Single-Molecule Imaging to Visualize Fusion Protein Condensates Assembly on DNA Curtains
Single-Molecule Imaging to Visualize Fusion Protein Condensates Assembly on DNA Curtains
成績單
To image the EWS-FLI1 condensation formation on DNA curtains, open the imaging software and find and mark the positions of the nine zig-zag patterns under bright-field. Then, turn on the flow at 0.2 milliliters per minute to stain the DNA with double-stranded DNA dye for 10 minutes.
Next, dilute the mCherry-EWS-FLI1 protein with the imaging buffer at a concentration of 100 nanomoles and 100 microliters. Then, load the protein sample through the valve with a 100-microliter glass syringe, and change the flow rate to 0.4 milliliters per minute.

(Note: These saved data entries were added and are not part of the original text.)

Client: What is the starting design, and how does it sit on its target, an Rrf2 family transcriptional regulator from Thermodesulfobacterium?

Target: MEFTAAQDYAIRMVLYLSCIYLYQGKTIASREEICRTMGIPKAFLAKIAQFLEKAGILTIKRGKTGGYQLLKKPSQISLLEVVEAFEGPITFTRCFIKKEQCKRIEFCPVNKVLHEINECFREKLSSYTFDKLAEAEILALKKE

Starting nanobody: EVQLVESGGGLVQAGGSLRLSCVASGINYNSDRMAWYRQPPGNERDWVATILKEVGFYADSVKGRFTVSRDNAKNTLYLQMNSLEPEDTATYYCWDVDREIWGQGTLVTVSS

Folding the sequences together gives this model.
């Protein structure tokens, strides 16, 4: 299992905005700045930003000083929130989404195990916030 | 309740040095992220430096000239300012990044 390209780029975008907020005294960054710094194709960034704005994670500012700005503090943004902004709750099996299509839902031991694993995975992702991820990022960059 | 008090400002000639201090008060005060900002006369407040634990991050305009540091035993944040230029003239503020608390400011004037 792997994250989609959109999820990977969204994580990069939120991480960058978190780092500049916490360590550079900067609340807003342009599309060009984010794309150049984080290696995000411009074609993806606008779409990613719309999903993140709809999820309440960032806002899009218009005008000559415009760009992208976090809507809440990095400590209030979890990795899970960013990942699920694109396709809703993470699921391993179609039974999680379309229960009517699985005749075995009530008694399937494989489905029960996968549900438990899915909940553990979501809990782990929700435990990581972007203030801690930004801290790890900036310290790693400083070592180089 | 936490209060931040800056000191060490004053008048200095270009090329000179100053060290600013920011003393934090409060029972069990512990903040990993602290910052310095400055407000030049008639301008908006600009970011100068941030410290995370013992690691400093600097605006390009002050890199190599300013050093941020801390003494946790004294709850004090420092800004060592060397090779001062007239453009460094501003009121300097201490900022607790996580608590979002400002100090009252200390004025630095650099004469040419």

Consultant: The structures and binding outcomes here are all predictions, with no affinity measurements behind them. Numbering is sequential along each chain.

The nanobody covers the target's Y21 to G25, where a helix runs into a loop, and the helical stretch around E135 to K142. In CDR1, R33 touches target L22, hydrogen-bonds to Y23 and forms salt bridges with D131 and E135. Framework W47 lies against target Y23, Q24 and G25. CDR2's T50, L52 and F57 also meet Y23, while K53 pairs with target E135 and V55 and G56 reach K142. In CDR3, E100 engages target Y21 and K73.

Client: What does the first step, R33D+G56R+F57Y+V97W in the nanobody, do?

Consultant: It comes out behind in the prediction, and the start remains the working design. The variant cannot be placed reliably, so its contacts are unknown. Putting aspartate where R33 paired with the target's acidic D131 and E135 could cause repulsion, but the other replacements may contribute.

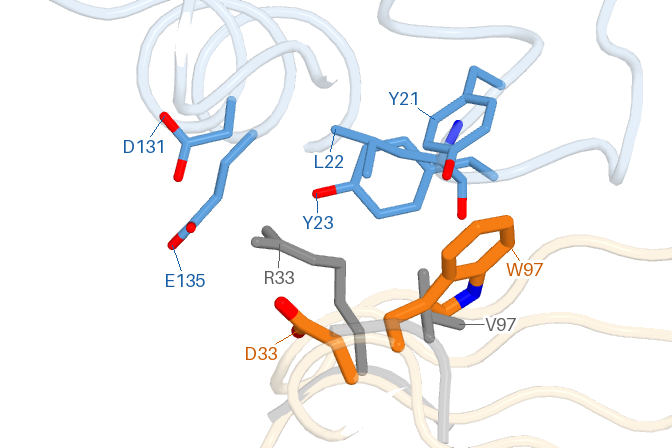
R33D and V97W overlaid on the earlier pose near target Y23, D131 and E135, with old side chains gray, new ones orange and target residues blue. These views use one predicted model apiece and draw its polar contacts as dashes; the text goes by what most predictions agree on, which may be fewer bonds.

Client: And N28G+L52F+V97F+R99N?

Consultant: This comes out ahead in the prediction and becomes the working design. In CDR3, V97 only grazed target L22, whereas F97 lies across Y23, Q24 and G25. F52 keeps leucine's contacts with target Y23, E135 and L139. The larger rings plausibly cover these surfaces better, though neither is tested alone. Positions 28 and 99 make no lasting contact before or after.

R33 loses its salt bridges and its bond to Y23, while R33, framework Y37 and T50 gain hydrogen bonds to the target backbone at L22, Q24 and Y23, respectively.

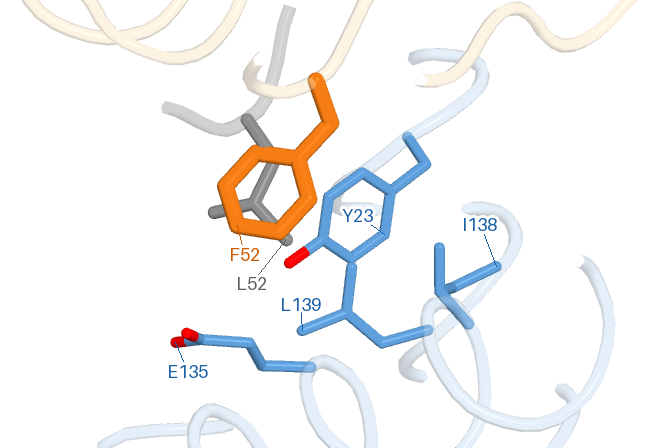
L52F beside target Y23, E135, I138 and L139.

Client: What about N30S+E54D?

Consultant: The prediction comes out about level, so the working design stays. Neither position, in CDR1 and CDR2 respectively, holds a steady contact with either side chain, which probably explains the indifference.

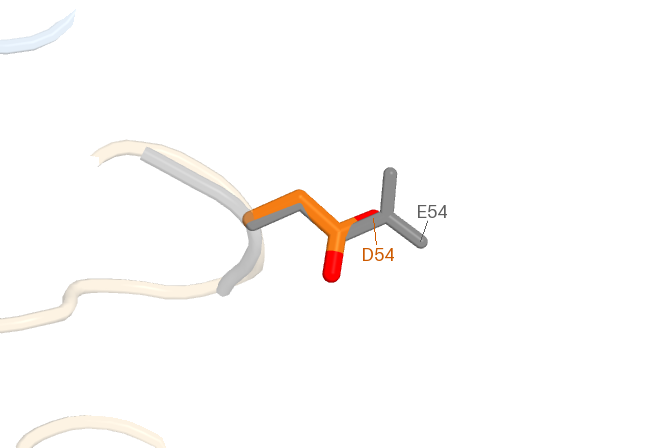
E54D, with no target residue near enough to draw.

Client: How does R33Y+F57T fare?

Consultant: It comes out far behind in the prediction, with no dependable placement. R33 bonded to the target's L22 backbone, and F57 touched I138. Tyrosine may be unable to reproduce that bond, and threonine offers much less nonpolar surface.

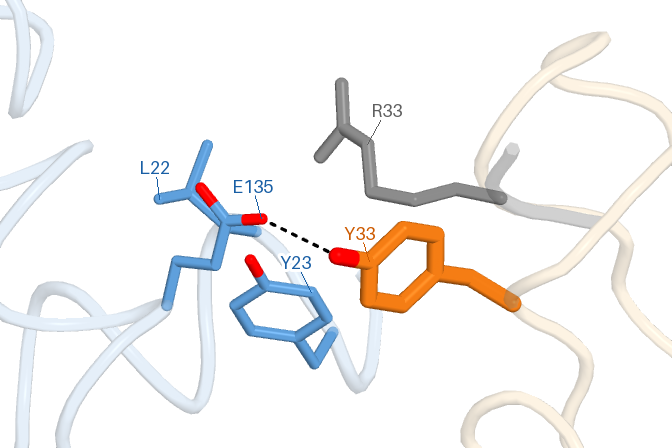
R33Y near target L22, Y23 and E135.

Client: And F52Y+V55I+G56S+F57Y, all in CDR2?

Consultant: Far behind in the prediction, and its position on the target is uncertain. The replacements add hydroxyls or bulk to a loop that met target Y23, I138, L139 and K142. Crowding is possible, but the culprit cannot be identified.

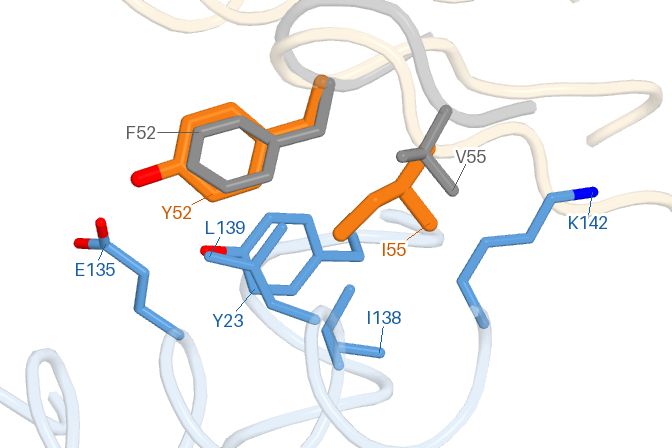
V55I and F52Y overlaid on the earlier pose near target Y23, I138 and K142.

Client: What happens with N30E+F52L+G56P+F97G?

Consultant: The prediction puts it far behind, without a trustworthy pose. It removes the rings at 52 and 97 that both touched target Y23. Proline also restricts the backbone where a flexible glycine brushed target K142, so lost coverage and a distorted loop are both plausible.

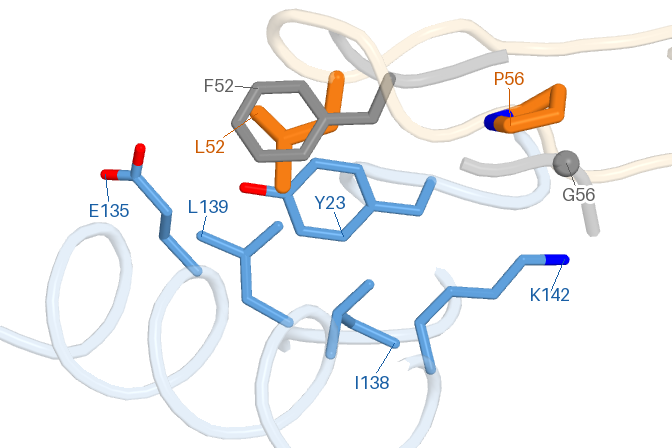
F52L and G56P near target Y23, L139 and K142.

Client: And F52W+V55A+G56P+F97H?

After turning on the 488-nanometer laser, pre-scan each region to check the DNA distribution state, and select the region in which the DNA molecules distribute evenly. Then, set the laser power to 10% for the 488-nanometer laser and 20% for the 561-nanometer laser, and using the power meter, measure the real laser power near the prism.
Start acquiring images at two-second intervals with both 488 and 561-nanometer lasers simultaneously. Then, change the valve from the manual mode to injection mode to let the imaging buffer flush the protein sample into the flow cell after 60 seconds.
To remove the free EWS-FLI1, keep washing the flow cell with the imaging buffer for five minutes with only the 561-nanometer laser switched on. Then, stop the flow and incubate at 37 degrees Celsius for 10 minutes.
After 10 minutes, turn on the flow at 0.4 milliliters per minute to let the DNA extend, and acquire images at two-second intervals between different frames to obtain high-throughput data of EWS-FLI1 condensate formation.